[Collected data]
#####
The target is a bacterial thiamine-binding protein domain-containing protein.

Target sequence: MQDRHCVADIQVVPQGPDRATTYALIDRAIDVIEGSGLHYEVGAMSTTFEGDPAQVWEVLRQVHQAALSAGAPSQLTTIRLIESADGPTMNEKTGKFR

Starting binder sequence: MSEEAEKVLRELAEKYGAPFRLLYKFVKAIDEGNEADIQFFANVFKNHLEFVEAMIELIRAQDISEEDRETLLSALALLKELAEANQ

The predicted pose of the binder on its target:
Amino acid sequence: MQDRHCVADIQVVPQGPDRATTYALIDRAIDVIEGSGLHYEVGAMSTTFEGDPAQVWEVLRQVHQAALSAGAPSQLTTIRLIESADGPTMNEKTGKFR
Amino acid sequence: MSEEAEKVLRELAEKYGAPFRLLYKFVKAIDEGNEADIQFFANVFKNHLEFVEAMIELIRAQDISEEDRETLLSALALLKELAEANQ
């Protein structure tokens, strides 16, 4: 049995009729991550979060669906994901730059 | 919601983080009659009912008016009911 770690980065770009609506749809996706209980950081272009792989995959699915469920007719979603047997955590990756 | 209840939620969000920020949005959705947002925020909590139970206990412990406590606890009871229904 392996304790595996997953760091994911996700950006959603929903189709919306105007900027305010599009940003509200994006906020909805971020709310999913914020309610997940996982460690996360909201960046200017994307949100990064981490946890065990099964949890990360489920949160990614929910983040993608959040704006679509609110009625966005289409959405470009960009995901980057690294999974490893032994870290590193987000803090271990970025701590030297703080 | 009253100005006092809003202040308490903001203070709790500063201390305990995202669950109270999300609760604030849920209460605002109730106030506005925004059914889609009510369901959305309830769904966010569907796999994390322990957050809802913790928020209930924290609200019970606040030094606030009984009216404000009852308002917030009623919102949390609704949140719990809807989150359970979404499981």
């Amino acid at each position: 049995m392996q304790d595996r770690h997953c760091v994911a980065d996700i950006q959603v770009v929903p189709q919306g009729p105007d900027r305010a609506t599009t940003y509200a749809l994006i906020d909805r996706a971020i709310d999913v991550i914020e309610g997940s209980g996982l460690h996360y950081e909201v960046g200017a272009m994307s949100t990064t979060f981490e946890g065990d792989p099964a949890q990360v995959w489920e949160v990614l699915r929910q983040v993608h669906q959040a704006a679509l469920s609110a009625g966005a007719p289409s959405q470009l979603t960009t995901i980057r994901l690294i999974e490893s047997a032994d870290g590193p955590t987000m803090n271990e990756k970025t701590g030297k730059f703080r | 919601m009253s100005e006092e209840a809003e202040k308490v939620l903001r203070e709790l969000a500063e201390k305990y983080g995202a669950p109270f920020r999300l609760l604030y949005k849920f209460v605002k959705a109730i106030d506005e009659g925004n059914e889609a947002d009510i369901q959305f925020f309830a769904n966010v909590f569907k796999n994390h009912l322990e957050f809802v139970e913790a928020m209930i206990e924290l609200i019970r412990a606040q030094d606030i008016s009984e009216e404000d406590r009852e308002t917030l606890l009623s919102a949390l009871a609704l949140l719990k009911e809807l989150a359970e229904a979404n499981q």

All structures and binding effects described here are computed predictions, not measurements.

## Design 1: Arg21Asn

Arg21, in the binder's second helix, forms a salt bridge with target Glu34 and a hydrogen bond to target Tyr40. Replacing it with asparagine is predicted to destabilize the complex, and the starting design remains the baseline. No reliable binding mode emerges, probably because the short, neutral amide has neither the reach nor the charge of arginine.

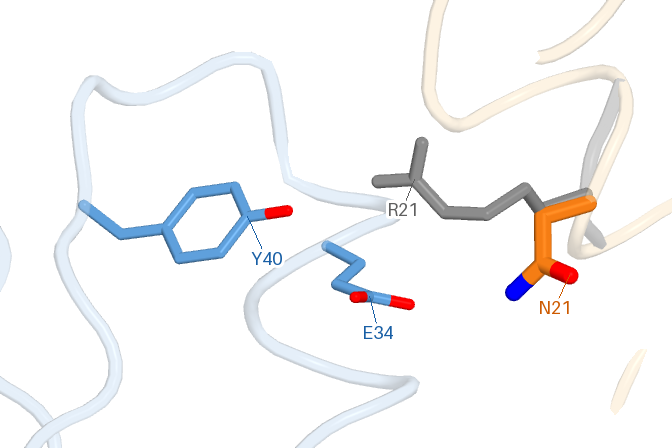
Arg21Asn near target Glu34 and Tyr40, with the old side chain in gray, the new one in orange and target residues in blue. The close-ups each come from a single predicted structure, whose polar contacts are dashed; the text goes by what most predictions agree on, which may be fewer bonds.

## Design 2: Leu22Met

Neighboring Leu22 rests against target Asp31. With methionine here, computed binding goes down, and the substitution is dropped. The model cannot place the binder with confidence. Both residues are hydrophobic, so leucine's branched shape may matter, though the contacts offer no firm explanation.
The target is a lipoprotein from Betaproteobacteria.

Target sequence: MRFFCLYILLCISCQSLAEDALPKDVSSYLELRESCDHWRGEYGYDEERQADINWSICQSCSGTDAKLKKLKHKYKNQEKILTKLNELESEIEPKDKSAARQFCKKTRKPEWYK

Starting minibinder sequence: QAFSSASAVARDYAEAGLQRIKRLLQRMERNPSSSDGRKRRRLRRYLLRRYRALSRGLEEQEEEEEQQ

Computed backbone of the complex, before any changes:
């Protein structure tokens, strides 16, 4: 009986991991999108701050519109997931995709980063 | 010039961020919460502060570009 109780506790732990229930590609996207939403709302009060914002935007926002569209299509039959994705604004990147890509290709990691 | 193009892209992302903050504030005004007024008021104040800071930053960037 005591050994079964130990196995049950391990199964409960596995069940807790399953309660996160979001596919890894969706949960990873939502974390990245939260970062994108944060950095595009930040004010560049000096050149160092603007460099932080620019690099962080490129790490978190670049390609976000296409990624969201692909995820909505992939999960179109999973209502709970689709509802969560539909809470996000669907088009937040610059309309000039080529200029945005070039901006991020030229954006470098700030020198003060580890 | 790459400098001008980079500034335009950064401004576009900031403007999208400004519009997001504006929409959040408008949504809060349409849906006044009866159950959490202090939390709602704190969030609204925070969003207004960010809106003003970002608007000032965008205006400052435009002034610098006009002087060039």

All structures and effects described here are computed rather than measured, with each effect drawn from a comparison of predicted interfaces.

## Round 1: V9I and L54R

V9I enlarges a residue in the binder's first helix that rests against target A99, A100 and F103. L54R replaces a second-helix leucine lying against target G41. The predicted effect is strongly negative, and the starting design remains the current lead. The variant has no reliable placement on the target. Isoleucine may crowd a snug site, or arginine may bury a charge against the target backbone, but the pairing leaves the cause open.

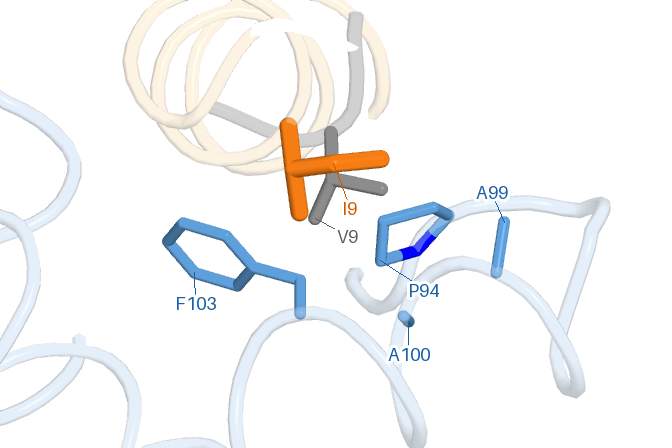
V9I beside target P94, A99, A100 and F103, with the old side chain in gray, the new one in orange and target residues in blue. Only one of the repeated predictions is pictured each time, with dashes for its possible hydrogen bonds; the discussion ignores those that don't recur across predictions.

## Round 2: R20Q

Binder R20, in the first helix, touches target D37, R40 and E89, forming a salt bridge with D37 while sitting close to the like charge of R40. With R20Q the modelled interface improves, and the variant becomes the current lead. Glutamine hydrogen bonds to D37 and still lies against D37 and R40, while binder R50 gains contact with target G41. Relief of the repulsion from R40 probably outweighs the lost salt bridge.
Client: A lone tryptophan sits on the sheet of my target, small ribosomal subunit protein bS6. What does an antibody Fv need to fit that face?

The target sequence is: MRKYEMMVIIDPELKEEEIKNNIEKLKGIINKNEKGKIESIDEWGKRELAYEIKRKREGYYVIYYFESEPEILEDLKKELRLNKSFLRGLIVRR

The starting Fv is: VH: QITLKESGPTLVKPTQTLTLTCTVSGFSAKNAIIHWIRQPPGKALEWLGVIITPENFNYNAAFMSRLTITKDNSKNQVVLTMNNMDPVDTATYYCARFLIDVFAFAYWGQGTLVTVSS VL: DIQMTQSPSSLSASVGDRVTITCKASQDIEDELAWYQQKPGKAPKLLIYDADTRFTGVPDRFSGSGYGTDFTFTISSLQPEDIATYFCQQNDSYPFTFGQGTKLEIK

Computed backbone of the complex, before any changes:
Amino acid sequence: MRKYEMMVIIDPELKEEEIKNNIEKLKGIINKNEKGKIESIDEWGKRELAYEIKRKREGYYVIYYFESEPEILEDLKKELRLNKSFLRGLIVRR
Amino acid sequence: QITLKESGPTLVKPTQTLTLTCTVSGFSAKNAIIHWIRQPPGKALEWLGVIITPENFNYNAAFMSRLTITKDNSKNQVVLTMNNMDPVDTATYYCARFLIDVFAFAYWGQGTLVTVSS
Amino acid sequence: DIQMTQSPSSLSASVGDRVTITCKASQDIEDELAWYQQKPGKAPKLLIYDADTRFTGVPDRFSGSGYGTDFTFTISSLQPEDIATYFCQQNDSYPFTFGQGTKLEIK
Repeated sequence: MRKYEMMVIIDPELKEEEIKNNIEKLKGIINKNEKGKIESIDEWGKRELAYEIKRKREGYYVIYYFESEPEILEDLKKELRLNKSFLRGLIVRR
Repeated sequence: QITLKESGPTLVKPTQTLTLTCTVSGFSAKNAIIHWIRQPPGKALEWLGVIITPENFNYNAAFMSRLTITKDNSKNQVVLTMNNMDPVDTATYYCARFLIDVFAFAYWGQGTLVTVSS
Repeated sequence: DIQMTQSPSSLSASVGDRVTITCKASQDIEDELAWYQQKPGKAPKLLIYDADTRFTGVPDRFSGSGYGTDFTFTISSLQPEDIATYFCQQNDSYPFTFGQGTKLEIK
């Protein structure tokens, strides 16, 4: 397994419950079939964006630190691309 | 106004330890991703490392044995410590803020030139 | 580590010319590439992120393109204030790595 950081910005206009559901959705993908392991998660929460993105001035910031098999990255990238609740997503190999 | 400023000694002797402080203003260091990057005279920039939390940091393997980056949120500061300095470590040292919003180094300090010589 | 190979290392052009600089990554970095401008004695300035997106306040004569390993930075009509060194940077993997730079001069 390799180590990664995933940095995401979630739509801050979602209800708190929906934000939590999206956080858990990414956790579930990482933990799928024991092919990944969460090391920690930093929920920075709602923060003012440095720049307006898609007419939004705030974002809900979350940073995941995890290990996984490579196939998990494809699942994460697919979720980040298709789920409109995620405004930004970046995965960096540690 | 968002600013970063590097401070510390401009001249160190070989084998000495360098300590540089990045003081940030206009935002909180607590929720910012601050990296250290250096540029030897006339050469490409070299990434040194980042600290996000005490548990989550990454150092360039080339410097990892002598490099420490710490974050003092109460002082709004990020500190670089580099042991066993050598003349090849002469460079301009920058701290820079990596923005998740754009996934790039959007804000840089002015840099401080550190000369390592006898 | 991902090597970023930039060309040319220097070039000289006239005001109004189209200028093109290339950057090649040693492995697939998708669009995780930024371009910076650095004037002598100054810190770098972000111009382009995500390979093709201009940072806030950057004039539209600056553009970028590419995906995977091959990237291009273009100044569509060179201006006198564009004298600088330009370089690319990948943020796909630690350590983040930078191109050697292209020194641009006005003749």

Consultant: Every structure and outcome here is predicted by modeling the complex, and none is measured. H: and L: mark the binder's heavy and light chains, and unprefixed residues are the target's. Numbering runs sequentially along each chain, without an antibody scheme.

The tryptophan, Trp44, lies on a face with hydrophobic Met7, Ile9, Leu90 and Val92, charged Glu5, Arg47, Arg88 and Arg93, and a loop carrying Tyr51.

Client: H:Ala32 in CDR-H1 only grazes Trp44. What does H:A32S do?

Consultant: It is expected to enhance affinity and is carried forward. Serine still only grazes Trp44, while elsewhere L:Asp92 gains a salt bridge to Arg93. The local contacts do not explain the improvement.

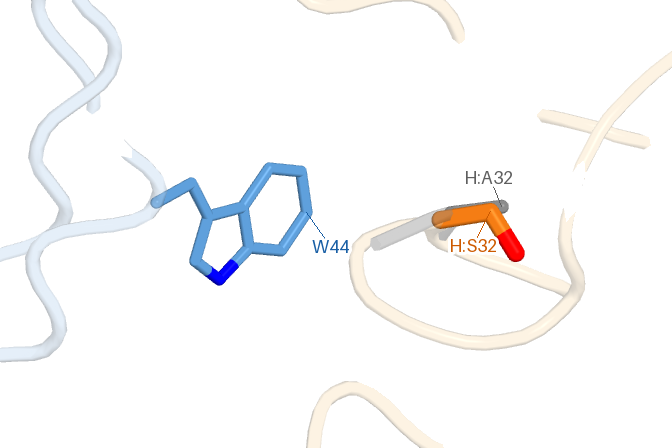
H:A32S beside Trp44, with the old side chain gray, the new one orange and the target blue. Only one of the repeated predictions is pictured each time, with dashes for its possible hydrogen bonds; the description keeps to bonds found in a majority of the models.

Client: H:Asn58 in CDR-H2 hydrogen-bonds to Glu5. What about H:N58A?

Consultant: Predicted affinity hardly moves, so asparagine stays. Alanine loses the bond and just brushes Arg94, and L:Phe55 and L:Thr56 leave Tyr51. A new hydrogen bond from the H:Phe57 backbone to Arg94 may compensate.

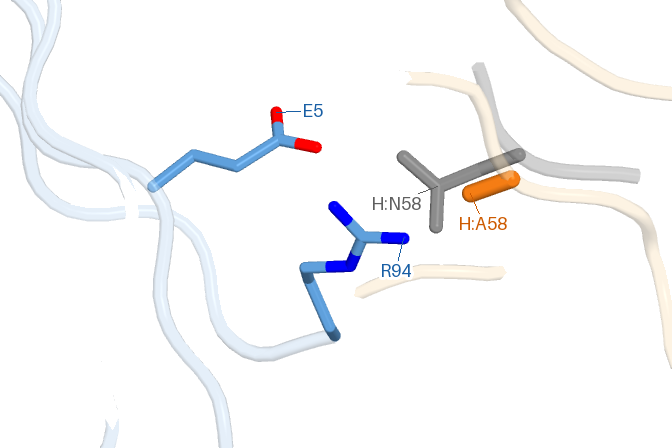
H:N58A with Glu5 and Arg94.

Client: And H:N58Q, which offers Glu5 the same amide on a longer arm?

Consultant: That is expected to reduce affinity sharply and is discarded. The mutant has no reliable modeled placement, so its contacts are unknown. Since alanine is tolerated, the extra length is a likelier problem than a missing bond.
#####
— EXERCISE AIM —
How many lines in the records above contain the word "QITLKESGPTLVKPTQTLTLTCTVSGFSAKNAIIHWIRQPPGKALEWLGVIITPENFNYNAAFMSRLTITKDNSKNQVVLTMNNMDPVDTATYYCARFLIDVFAFAYWGQGTLVTVSS"? Reply with the number alone.

— ANSWER SECTION —
3